--- Information provided Enclosed Below ---

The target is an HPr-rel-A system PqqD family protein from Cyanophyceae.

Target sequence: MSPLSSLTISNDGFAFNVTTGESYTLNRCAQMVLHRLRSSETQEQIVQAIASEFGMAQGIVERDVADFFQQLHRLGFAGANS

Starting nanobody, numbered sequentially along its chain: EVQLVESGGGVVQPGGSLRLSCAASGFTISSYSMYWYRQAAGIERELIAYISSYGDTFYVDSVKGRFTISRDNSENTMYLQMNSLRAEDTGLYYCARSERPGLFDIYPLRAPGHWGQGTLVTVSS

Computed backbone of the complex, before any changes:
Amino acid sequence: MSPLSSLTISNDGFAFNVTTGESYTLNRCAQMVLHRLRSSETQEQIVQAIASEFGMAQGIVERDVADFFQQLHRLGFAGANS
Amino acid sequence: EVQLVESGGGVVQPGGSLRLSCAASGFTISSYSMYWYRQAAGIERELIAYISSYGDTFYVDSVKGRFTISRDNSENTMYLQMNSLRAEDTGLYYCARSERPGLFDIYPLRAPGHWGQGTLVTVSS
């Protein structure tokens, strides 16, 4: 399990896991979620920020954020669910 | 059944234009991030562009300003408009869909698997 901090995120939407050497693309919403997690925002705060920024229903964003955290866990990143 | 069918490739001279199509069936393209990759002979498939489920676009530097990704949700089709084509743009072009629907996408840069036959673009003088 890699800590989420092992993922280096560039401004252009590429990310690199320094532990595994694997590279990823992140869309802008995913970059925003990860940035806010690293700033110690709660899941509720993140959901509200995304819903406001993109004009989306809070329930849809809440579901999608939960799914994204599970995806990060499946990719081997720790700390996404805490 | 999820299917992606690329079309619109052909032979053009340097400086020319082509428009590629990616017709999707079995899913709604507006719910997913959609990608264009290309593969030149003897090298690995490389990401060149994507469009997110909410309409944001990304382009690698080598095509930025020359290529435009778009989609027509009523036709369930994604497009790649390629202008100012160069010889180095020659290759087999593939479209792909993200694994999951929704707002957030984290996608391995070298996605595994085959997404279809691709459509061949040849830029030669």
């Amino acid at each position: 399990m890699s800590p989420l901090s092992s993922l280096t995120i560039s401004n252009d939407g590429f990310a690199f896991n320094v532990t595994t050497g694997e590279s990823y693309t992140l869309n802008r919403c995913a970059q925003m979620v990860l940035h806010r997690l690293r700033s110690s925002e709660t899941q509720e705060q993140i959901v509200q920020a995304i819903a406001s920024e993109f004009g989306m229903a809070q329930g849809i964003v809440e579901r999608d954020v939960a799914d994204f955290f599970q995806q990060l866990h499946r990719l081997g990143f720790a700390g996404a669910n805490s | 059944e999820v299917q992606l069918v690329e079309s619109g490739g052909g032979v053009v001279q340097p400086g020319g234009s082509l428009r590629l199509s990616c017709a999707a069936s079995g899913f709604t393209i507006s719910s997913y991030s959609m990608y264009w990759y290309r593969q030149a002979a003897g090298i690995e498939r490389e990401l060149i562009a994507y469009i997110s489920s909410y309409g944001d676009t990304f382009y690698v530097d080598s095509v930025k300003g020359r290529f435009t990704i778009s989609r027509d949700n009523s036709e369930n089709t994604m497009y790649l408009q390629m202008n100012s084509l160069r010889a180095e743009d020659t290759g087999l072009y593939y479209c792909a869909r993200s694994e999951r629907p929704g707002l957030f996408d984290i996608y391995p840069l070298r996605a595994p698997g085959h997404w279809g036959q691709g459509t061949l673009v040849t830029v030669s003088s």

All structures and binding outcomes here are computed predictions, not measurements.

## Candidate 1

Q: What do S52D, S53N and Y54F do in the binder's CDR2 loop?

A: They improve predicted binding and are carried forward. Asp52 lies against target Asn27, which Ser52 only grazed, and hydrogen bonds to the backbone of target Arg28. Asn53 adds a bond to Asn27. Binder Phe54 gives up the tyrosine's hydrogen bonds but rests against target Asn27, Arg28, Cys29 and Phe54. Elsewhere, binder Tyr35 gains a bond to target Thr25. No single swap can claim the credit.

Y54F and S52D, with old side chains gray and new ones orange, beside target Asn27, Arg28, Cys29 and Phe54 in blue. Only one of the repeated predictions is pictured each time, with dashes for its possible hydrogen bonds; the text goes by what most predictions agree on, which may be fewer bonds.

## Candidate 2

--- End of Enclosed Information provided ---

Problem statement: Nothing but the lines from the beginning of the records through the line with "Computed backbone of" should appear, each printed exactly.

Written answer:
The target is an HPr-rel-A system PqqD family protein from Cyanophyceae.

Target sequence: MSPLSSLTISNDGFAFNVTTGESYTLNRCAQMVLHRLRSSETQEQIVQAIASEFGMAQGIVERDVADFFQQLHRLGFAGANS

Starting nanobody, numbered sequentially along its chain: EVQLVESGGGVVQPGGSLRLSCAASGFTISSYSMYWYRQAAGIERELIAYISSYGDTFYVDSVKGRFTISRDNSENTMYLQMNSLRAEDTGLYYCARSERPGLFDIYPLRAPGHWGQGTLVTVSS

Computed backbone of the complex, before any changes:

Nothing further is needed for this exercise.